The irony of it all – when you end up losing more when you thought you were taking precautions and getting the right protection. This is the irony of the Equifax hack.

But when we look closer, the Equifax hack is not just another major data breach that has taken the world by storm; this is the data breach that will move us to a whole different playing field that fraudsters and hackers have brought us to. Historically, data breaches involved only one or two fields of breach – e.g. credit card numbers or accounts login and passwords. The Equifax breach has compromised a whole range of information associated with one user, including names, credit card numbers, addresses, birth dates and even Social Security numbers. With more associated information per user account, hackers are now able to create more comprehensive and seemingly genuine identities for their fraud attacks on merchants, enterprises and government organizations.

Interesting statistic: A stolen credit card number alone is worth $1 in the black market. This number multiplies 5x with each added associated information to that credit card number. For example, a credit card with an associated email account is worth $5, and with an additional Social Security number, it is worth $25, and this goes on.

If you are expecting a large influx of fraud following the Equifax breach and turning up the rules of your fraud system, think again. Just not too long ago, the Yahoo breach was making waves as well. The fact that it could be kept under covers for as long as two years signaled a few things, but most importantly that fraudsters did not flood businesses with fraud attacks right after the breach. Instead, these fraudsters were smart to lie low and steadily make a few purchases with patient time intervals. It is definitely not hard to imagine how the after effects of the Equifax breach will potentially last years, not months.

With this context knowledge in mind, what active steps can businesses and enterprises take to protect themselves?

(1) Reduce reliance on humans
Many solutions in the market are currently still extremely reliant on humans as part of the fraud management process. This becomes more and more evidently problematic when hackers are using machines to launch their fraud attacks and humans are unable to keep up. Imagine – with the Equifax hack, hackers can create a complete profile of both you and I with all our personalized information – how would humans be able to spot the difference between you and a fraudster?

(2) Real time machine learning > Traditional machine learning
Traditional machine learning involves training the systems with historical data to predict future fraud. This is insufficient when fraudsters are launching completely new and unknown cyber attacks with no prior historical data. Whitelists can be compromised at any point in time, while blacklists become obsolete quickly because fraudsters have a long list of user information at their disposal; they will never risk getting caught using the same information twice.
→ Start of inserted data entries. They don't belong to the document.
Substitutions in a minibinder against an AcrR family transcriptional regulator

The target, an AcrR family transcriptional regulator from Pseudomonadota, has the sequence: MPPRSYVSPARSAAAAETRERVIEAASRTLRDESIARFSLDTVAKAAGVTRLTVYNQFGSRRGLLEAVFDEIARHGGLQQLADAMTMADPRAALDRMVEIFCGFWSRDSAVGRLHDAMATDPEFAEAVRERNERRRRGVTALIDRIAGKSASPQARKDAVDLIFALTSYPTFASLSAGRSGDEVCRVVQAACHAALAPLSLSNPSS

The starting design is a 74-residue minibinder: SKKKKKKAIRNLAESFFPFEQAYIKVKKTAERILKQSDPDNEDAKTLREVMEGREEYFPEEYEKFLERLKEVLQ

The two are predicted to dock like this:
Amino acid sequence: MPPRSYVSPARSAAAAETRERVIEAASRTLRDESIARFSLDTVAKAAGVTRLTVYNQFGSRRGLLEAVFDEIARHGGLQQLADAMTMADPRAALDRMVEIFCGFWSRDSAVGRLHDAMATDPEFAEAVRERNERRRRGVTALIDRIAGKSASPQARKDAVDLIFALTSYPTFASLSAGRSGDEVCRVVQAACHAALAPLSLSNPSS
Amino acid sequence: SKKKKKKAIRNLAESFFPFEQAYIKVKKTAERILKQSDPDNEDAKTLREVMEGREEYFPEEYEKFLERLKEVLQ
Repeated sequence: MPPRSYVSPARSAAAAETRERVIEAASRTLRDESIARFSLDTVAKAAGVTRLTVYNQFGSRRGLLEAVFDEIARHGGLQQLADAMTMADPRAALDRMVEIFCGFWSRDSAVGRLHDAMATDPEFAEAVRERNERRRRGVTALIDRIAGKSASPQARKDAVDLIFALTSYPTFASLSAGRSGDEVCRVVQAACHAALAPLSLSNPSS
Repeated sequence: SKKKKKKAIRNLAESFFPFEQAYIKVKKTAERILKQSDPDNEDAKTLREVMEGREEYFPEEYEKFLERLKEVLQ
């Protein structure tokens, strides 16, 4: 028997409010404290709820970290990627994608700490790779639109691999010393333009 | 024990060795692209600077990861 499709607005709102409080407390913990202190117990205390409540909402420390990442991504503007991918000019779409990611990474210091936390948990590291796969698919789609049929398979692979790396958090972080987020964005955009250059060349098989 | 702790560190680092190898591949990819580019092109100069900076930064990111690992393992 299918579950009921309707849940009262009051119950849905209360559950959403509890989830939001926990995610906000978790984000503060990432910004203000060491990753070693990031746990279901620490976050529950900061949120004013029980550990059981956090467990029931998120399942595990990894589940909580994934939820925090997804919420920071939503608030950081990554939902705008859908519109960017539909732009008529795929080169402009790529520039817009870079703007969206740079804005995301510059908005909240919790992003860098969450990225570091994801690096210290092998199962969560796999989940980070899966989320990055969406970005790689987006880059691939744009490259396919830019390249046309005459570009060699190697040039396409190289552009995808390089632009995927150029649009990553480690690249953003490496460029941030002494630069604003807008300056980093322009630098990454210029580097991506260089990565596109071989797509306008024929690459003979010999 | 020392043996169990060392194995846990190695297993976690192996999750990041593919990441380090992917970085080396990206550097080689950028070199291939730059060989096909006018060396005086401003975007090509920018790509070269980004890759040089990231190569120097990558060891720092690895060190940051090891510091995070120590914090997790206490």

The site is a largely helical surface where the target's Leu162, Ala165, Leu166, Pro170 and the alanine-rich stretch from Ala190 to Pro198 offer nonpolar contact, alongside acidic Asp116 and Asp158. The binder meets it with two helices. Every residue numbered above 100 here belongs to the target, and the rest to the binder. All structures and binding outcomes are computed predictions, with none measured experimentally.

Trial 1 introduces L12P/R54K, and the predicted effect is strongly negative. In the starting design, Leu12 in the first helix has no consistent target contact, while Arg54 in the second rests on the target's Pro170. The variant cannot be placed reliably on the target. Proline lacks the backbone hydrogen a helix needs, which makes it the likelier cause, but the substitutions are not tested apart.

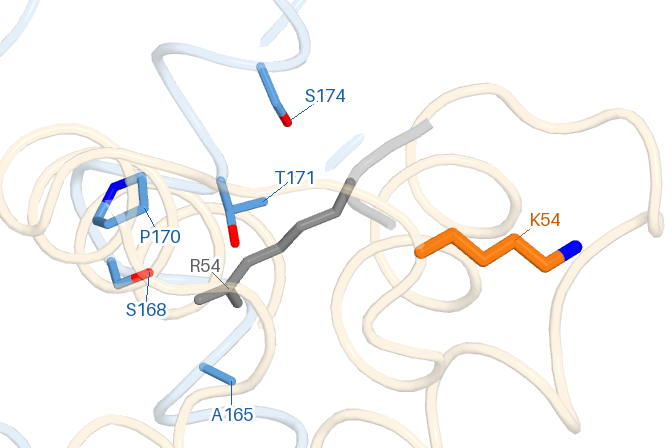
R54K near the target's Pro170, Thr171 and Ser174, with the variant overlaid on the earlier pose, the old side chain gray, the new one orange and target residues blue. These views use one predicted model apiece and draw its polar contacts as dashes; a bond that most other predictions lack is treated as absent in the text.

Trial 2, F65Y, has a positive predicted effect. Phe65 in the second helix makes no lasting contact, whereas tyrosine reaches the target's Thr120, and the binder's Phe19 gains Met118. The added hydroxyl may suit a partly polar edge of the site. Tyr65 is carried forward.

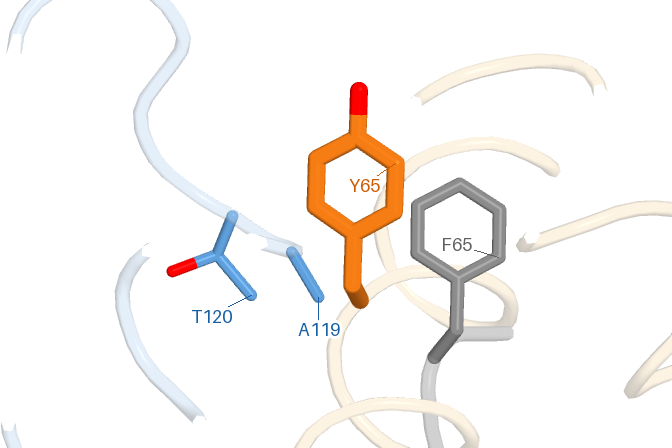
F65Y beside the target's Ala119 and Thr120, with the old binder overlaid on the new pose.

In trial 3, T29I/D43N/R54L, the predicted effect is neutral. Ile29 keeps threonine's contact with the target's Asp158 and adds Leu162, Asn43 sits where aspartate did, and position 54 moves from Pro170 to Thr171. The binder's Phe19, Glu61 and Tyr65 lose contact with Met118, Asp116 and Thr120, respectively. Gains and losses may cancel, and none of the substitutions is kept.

With real time machine learning however, the system is always learning on the fly to identify any fraudster attempting to trick the system with manipulated data (multiple identities from the same hacker). Even in the face of unknown cyber attacks, the system will still be able to prevent fraud before it happens.

(3) Manage your fraud risk; not eliminate it
If you think about it, accepting a transaction draws the same parallels as investing in a stock; both will give you a potential return that comes with potential fraud risk. With that in mind, just like it is for investing, risk is to be managed, not eliminated. 0% risk gives you 0% returns – just by increasing your risk very slightly (by 0.1%), you can increase your potential revenue return by 10%.

It is intuitive to put up more barriers and set up more rules in the aftermath of a breach for fear of fraud attacks, but this risk averse attitude will only serve to limit your business potential and cut away your revenue growth.